Parenting: Choices
Anyone who has watched a toddler totally lose his shit over not being able to open the front door when someone arrives -- and I don't mean a little whining and crying, I mean screaming until they make themselves throw up, possibly on your guest -- knows that even simple tasks with kids can be more like negotiating with the mentally ill.
Everything must be broken down into steps. Each step cleared with your little terrorist.
Breakfast: We're going to have some cereal, does that sound good? You want it in the big bowl? Do you want to help me pour the cereal? Okay, here's the milk. Do you want a lot? Do you want to help me pour it?
Then your heart stops: I gave my two kids different spoons.
In the moments after spoon-gate I consider myself lucky if the neighbors don't wander over for a friendly check up, "Hey, Mike, just heard a little bit of a racket and wanted to make sure you weren't beating 3 lambs to death at 6:07 AM in your living room."
"Nope, I just forgot to give this little monster the same spoon as his older brother and he retaliated by putting both hands into his milk and cereal, then throwing it all over himself while screaming, 'I want cereal!'"
"Got it! That makes perfect sense, see you later!"
And with 13 long hours until bed-time, the whole day stretches out before you: getting dressed, getting out of the house, getting in the car, getting lunch, deciding what to watch on TV, getting the TV off, playing after TV, getting ready for dinner, dinner (oh God, not dinner!), getting ready for bed, getting them to go to bed. With each situation, you're staring at the colored wires, making sure you clip them in the right order.
When bed time arrives, the stakes are so high that the demand negotiations explore new territories of ludicrousness. Because when kids get tired, the turn into violent zombies whose actions are pretty unpredictable -- furiously trying to take the water pitcher out of the fridge and throw it into the trash, for instance.
One night, my youngest son refused to get into bed until I let him pee on the toilet. On the toilet. Some maniacs won't release you until they get $1 million. My son wanted to see his urine running down the side of the toilet and then onto the floor.
The first sad thing is that I considered it seriously. Let's see: he screamed for 10 minutes straight until I performed an entire 1 act play where his stuffed hedgehog accidentally poops in his bed. That stopped the screaming and got him out of his room and into the bathroom, where he broke down again when he discovered we were out of pink toothpaste -- we had plenty of blue, but no pink.
Fuck it, that's what fillings are for, we're skipping brushing our teeth.
Now to the toilet. To the demand to pee on the toilet.
Would it be more work to wash his sheets? Certainly. Plus does he pee his bed right when I fall asleep? Yup.

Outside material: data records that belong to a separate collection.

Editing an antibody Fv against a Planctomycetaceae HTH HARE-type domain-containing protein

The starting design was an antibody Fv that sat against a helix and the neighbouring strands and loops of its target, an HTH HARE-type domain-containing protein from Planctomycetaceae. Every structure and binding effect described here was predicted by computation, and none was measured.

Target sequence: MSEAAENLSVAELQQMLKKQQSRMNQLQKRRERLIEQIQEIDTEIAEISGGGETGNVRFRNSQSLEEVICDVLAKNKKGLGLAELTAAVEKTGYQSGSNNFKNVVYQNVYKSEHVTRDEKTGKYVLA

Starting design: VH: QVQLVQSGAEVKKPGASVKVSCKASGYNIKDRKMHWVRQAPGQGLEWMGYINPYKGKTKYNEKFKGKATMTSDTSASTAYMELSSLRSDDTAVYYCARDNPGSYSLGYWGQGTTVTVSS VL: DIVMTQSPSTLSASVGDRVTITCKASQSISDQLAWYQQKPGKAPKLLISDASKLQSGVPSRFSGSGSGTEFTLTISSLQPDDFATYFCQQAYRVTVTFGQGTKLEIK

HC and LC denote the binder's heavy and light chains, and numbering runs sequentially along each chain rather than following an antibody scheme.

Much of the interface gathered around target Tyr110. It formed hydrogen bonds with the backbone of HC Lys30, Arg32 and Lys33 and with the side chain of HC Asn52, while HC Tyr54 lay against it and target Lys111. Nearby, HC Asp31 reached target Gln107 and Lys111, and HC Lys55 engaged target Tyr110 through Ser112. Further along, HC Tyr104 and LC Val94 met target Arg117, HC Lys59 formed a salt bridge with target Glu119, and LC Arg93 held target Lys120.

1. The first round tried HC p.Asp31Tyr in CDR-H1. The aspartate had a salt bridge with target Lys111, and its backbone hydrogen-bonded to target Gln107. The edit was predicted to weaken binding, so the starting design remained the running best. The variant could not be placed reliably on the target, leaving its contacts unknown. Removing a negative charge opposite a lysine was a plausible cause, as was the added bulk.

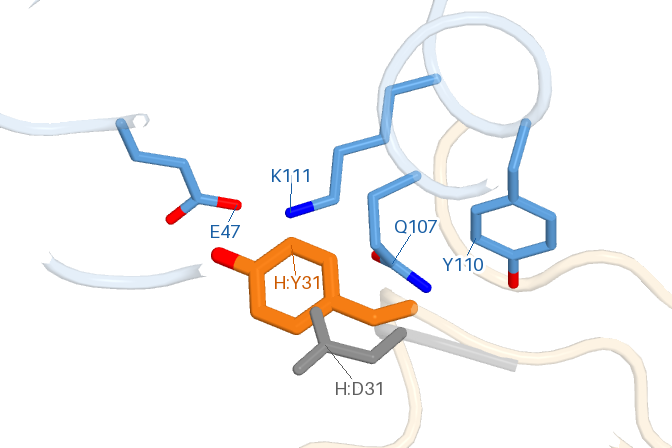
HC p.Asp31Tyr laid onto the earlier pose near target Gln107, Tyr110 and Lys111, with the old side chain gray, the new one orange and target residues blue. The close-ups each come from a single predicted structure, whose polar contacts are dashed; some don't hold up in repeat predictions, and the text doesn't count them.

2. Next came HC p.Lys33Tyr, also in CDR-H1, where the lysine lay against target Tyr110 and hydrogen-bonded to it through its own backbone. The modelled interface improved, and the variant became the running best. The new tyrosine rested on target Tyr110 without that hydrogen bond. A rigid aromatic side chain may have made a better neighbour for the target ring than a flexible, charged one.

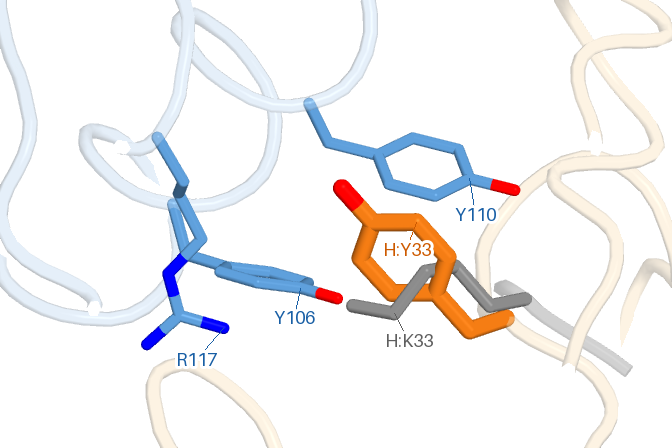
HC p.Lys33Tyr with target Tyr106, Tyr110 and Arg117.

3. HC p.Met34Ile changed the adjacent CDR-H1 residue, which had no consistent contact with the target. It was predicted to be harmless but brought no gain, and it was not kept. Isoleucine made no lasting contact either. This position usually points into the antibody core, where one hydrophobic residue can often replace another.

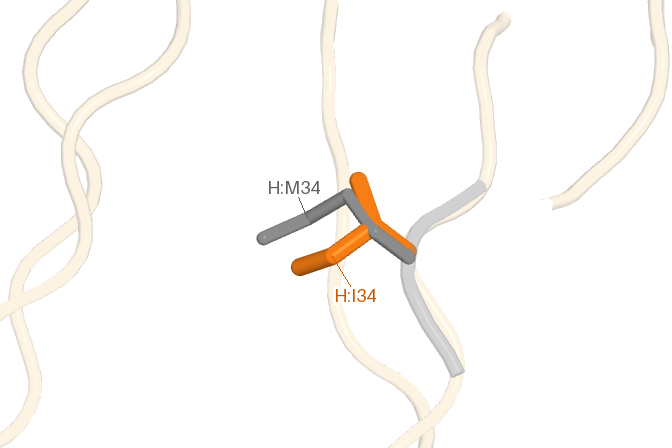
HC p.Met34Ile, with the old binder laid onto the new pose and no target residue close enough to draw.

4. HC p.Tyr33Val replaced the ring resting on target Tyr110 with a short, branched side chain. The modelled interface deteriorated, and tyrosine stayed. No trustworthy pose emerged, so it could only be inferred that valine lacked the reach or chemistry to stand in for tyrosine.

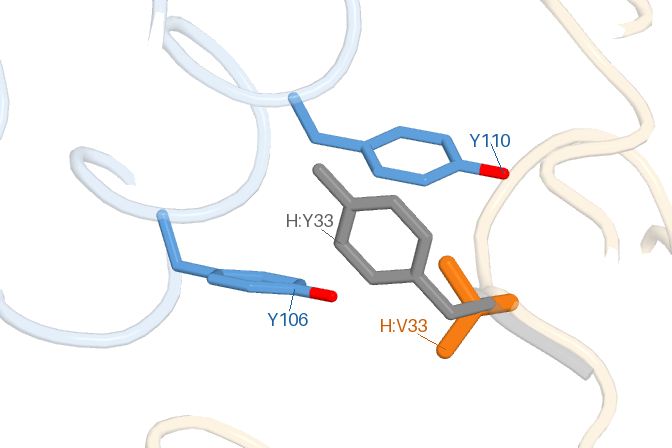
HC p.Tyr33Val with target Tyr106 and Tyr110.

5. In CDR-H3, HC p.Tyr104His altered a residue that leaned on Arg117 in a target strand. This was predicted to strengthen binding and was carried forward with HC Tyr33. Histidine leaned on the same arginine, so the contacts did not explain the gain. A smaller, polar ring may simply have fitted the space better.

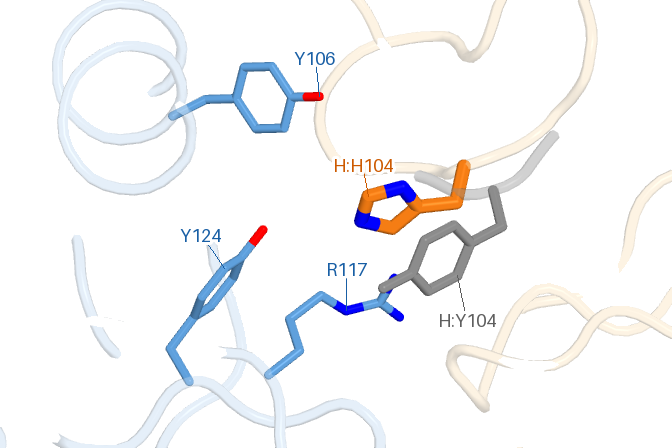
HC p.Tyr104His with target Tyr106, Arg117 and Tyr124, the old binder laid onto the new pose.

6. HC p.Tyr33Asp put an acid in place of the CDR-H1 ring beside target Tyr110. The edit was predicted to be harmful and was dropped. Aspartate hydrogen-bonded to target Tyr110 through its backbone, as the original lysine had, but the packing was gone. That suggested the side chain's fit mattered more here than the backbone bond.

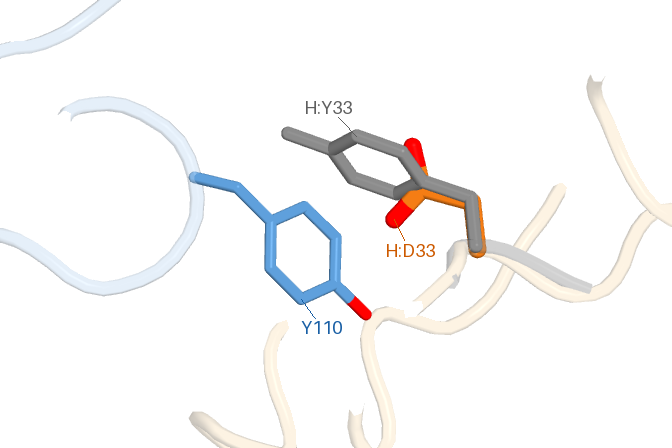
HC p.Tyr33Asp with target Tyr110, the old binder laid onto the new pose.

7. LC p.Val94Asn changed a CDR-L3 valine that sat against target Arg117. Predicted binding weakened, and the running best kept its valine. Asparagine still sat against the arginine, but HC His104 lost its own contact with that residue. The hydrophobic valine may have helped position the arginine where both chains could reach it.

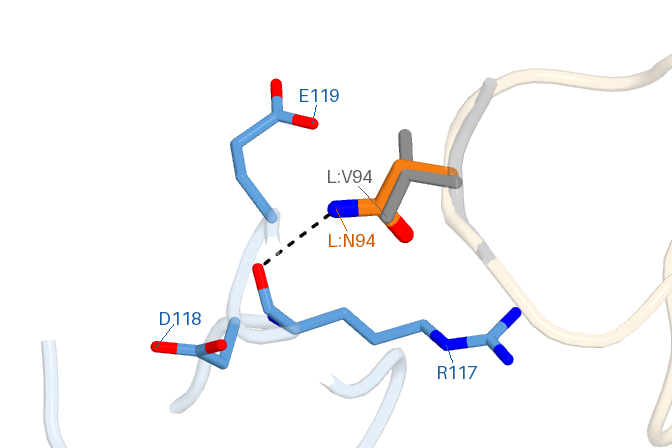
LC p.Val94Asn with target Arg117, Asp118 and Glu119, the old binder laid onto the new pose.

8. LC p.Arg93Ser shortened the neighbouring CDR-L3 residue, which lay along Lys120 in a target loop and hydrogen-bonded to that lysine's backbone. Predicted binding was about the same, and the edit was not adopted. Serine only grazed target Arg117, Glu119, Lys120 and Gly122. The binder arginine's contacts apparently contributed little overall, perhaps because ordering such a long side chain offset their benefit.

So he has to pee before getting into bed. Does it really matter where? How long would it take me to clean up his pee? I have two male toddlers, so even on their best days, they get a lot of pee on the floor. Sprinkle a few pubes around and it looks like a restroom for visually impaired truckers.
So the second sad thing: I let him do it. I looked behind me for my wife. Like a renegade cop who sometimes has to bend a couple rules to get wackos like this off the streets and into bed. "We're throwing the rule-book right out the window tonight. Pee on that toilet and let's get this ugly situation over with before any more people get hurt."
You gotta do what you need to do to survive in a nut-house like this. After a few years on the job, I start looking at tough guys differently. You get the idea that Liam Neeson's character in Taken acquired his "certain set of skills" from covert ops or intelligence, but that kind of mental strength, that kind of take-no-shit or by-any-means-necessary attitude can only come from living with toddlers.